New knowledge discovery through coevolution of machine learning and process-based modelling (INVITED)

Machine learning (ML) applications in Earth and environmental sciences (EES) have gained incredible momentum in recent years. However, these ML applications have largely evolved in ‘isolation’ from the mechanistic, process-based modelling (PBM) paradigms, which have historically been the cornerstone of scientific discovery and policy support. In this talk, we assert that the cultural divide between the ML and PBM communities limits the potential of ML, and even its ‘hybridization’ with PBM, for EES applications. A hydrologic modelling experiment is used to illustrate the fundamental differences between the two worldviews, and to shed light on some critical, but often ignored, issues ML may face in practice. These issues largely arise from the fact that Earth and environmental systems are complex, with behaviors that can change in ways that are physically explainable but not seen in the period of record, due to factors such as climate change and human interventions.

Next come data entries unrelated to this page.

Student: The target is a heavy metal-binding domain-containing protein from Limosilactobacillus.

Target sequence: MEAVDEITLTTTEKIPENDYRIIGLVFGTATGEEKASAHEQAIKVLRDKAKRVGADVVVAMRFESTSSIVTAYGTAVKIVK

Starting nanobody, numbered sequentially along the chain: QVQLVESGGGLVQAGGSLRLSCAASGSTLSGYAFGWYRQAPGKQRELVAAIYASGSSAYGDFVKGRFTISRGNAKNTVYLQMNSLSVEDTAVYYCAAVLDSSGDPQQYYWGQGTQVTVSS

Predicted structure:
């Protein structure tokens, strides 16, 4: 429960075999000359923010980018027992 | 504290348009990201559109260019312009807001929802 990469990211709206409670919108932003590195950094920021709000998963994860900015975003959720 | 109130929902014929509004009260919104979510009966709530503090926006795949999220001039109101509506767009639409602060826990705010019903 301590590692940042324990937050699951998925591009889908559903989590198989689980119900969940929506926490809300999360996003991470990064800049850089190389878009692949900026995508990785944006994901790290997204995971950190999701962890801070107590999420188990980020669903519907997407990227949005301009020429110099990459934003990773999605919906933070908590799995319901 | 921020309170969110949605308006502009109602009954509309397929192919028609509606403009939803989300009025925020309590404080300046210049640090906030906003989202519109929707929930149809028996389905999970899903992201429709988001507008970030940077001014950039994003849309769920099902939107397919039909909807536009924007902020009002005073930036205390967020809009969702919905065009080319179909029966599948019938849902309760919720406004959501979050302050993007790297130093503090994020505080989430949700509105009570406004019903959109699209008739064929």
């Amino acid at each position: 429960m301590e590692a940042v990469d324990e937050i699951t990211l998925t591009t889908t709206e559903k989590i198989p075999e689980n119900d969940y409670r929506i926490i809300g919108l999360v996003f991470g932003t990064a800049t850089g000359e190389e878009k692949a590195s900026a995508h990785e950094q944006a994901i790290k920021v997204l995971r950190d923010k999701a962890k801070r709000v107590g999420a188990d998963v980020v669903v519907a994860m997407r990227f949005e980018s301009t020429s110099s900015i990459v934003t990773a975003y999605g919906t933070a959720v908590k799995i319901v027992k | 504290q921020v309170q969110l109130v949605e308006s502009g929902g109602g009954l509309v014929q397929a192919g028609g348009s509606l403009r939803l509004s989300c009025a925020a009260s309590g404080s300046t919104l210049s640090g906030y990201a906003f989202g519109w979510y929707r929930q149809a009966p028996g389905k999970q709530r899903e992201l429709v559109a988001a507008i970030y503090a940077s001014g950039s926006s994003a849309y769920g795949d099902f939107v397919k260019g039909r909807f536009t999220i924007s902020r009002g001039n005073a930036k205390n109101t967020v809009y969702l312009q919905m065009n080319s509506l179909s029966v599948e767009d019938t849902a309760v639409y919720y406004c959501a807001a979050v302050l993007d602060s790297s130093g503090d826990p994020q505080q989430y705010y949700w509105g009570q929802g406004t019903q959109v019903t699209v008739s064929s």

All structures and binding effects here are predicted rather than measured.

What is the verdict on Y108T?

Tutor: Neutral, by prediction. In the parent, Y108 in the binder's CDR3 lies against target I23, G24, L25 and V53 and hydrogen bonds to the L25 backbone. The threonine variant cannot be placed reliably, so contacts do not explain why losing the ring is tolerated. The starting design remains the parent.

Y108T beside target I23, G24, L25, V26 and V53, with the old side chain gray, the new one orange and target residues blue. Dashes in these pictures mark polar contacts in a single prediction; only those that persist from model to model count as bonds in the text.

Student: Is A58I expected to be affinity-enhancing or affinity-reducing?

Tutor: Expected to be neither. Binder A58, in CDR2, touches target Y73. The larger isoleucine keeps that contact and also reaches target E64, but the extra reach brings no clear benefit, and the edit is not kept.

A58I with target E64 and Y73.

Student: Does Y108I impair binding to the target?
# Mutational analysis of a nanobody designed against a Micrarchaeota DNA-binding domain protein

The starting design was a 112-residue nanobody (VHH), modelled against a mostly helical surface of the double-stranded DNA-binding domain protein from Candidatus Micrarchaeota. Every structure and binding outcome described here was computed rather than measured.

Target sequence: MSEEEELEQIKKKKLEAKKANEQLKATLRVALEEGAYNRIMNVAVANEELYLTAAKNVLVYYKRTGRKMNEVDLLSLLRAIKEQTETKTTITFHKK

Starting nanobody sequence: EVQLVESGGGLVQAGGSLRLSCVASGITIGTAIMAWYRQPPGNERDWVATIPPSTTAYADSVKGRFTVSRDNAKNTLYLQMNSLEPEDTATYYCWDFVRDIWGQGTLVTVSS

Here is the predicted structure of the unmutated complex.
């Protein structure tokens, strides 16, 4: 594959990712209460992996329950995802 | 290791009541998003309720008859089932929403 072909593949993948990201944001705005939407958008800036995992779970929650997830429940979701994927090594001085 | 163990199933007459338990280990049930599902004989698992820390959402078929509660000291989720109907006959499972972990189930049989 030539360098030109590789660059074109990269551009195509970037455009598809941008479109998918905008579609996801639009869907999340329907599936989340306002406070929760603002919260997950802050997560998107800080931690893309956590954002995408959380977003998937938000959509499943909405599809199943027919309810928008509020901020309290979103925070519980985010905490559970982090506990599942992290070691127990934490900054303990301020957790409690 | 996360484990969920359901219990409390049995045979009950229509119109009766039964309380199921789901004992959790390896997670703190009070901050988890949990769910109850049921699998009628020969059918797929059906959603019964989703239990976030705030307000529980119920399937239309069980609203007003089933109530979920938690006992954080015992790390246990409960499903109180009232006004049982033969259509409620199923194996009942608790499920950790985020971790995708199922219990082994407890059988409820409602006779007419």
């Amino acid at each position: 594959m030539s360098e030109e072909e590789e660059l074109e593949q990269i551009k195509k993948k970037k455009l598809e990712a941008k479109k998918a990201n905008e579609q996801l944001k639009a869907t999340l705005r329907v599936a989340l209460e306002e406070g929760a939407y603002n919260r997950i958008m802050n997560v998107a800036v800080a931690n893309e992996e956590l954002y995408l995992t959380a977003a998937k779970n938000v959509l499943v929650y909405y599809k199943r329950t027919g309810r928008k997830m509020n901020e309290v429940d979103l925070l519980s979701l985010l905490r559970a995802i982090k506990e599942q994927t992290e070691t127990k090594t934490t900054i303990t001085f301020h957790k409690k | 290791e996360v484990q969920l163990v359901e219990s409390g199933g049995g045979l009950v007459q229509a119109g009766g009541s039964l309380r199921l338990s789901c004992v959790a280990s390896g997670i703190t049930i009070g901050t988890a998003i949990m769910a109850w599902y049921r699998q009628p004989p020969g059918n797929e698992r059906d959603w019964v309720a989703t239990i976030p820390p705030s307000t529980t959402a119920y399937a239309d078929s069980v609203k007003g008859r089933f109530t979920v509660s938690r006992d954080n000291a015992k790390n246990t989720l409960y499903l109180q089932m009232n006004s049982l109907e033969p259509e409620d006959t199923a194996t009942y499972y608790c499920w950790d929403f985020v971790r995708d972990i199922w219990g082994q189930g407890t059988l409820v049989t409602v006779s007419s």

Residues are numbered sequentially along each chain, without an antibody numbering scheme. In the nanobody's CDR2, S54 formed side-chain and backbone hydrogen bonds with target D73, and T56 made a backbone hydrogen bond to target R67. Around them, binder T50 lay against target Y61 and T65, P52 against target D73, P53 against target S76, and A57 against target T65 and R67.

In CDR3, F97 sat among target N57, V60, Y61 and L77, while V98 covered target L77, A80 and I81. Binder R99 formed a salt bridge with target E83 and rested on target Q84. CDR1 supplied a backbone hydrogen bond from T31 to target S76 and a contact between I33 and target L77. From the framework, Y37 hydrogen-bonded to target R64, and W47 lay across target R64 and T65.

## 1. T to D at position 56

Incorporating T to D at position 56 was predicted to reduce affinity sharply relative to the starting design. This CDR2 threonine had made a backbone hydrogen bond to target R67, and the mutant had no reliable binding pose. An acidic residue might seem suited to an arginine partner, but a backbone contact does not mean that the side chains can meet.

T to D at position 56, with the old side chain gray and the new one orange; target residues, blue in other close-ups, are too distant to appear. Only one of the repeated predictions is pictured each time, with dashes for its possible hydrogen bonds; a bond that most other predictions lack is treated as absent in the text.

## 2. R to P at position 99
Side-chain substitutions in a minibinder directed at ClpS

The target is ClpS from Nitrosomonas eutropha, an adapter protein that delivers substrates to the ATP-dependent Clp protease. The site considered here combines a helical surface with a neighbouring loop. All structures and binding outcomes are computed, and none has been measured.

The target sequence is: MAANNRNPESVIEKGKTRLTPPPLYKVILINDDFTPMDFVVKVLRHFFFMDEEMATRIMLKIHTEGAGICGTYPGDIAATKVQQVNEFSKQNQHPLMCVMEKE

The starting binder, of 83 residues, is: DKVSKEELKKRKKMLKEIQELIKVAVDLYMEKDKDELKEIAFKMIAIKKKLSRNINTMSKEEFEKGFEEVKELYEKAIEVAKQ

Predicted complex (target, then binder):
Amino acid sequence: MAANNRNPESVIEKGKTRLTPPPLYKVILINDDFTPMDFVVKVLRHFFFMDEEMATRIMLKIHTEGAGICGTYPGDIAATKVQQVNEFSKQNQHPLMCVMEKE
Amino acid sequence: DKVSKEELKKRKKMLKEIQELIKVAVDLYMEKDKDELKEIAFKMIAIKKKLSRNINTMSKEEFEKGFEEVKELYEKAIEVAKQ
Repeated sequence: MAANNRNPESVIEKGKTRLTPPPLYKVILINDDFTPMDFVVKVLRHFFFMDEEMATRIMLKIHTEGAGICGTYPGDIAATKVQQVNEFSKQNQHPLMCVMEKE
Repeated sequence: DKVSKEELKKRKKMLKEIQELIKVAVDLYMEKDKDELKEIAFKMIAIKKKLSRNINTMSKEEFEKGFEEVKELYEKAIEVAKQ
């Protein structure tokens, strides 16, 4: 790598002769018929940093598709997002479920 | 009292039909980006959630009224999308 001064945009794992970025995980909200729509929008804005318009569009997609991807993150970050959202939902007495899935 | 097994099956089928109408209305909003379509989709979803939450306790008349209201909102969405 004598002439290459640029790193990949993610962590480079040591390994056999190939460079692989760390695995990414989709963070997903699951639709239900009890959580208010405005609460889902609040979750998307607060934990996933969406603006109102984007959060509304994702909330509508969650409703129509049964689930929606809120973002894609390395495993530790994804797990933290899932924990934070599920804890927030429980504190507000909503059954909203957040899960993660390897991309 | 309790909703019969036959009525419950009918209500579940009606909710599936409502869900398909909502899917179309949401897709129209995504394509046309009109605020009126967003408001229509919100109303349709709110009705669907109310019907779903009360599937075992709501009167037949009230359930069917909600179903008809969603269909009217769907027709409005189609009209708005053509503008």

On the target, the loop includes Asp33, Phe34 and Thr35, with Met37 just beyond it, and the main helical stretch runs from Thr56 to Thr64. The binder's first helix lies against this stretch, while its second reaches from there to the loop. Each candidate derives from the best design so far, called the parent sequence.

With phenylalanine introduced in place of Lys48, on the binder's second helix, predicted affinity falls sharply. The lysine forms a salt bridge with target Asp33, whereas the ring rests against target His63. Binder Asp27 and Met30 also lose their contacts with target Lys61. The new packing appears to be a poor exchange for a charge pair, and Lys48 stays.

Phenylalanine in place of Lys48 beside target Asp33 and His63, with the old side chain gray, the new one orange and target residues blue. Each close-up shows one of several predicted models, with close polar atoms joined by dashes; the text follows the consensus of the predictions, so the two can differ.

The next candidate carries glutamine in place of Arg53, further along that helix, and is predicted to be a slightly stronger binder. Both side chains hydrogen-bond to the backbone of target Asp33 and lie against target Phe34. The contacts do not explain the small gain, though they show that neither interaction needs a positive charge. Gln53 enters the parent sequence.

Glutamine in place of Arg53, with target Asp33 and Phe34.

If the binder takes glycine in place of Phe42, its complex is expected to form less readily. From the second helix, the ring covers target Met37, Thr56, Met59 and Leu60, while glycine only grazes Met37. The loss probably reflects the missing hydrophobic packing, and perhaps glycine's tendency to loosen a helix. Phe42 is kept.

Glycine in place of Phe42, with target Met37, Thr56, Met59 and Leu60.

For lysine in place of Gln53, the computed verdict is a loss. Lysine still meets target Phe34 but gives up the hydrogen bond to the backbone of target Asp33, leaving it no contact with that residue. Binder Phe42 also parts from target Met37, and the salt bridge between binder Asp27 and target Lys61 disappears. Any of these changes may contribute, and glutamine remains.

We further ponder over a ‘coevolutionary’ approach to model building, shifting away from a borrowing to a co-creation culture, to develop a generation of models that leverage the unique strengths of ML such as scalability to big data and high-dimensional mapping, while remaining faithful to process-based knowledge base and principles of model explainability and interpretability, and therefore, falsifiability. To this end, a new modelling paradigm is framed, that is both ML-powered and process-equipped, for new knowledge discovery from big, complex, and high-dimensional geospatial data. This paradigm can directly derive and synthesize new differential (ordinary or partial) and other types of equations across various hydro-climatic and socio-economic settings, at scales from small headwater catchments to large multi-jurisdictional watersheds. This modelling paradigm is expected to serve the three overarching modelling objectives in EES, (1) nowcasting and prediction, (2) scenario analysis, and (3) diagnostic learning.

References:

Razavi, S., Hannah, D. M., Elshorbagy, A., Kumar, S., Marshall, L., Solomatine, D. P., ... & Famiglietti, J. (2022). Coevolution of machine learning and process‐based modelling to revolutionize Earth and environmental sciences: A perspective. Hydrological Processes, 36(6), e14596.

Razavi, S. (2021). Deep learning, explained: Fundamentals, explainability, and bridgeability to process-based modelling. Environmental Modelling & Software, 144, 105159.